At the end of our discussion, we held a drawing to select my next destination and the winner was…drum roll…Watauga County! Nestled deep in the mountains of North Carolina, Watauga wouldn’t have been my first pick for a cold weather trip. Since it is the place where my daughter Katherine went to college, she agreed to go with me on a frigid MLK Day to see what adventures awaited us in Watauga County.
The North Carolina mountains are a world apart. For many people the beauty of those mountains is breathtaking and the distinctive culture feels like home. My husband Ron’s roots run deep in these mountains, meaning those traditions are a part of my daughters’ heritage. I myself am more a fan of sunshine and wide, open spaces and cultures that are themselves wide open and embracing. My feelings about western North Carolina are decidedly mixed.
In the picturesque town of Blowing Rock, Katherine and I came upon this historical marker commemorating Stoneman’s Raid. As the Civil War wound to a close, General George Stoneman led several thousand Union soldiers on a raid through the North Carolina mountains and up into Virginia. Katherine’s great-great-great-grandfather, Seth Freeman, a product of these mountains, participated with General Stoneman in this notorious raid so it only seemed right to get her picture next to the marker.

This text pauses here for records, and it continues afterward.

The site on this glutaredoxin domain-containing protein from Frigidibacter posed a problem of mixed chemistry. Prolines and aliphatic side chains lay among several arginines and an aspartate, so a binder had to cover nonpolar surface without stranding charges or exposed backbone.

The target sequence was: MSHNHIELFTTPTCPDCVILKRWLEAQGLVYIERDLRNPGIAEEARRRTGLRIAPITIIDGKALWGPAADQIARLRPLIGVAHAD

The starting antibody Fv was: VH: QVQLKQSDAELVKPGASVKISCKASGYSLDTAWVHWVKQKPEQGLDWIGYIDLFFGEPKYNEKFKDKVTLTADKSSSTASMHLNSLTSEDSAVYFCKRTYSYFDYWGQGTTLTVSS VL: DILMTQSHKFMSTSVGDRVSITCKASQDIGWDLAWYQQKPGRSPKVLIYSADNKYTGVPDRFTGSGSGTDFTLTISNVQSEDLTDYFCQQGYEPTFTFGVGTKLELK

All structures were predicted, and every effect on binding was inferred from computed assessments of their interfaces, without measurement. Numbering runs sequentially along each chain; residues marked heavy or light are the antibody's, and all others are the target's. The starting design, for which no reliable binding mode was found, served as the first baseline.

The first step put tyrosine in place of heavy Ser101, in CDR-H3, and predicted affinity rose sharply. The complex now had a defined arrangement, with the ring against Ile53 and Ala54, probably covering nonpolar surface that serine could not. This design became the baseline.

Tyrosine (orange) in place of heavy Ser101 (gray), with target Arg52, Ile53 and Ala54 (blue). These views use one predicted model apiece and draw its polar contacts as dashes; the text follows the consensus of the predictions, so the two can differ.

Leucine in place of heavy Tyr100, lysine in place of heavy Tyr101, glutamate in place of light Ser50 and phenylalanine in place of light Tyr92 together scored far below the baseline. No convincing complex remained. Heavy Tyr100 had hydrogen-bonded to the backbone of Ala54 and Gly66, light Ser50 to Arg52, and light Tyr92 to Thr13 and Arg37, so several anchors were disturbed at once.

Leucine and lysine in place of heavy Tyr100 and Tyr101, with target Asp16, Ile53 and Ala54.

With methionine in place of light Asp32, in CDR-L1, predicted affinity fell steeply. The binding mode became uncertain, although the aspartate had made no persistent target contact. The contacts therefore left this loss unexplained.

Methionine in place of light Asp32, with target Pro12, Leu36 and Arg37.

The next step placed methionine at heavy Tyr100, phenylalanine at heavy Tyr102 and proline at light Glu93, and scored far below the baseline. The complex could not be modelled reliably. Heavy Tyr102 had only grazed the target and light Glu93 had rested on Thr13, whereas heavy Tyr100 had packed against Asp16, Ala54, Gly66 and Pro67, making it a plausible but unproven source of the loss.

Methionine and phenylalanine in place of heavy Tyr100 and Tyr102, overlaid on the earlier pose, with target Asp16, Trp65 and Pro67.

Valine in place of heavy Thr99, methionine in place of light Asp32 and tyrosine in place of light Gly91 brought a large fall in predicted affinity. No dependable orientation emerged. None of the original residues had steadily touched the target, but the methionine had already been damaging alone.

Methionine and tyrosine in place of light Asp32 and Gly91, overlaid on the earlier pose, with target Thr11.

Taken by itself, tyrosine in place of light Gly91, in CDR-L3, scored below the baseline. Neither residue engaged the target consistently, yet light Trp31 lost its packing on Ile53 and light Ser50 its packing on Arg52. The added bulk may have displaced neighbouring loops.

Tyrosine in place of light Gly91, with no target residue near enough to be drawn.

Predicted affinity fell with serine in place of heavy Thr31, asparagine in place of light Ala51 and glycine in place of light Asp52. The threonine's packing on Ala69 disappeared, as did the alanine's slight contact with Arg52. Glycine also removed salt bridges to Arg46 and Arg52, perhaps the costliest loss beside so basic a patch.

Just as my feelings about western North Carolina are conflicted, so is much of its history. Katherine’s ancestors from the same county fought on different sides in the Civil War and in many ways the battle lines that were drawn then still play out today. There are lots of mountain counties left for me to visit, meaning that I look forward to plenty of chances ahead to sort out the complex emotions that this part of our state evokes in me.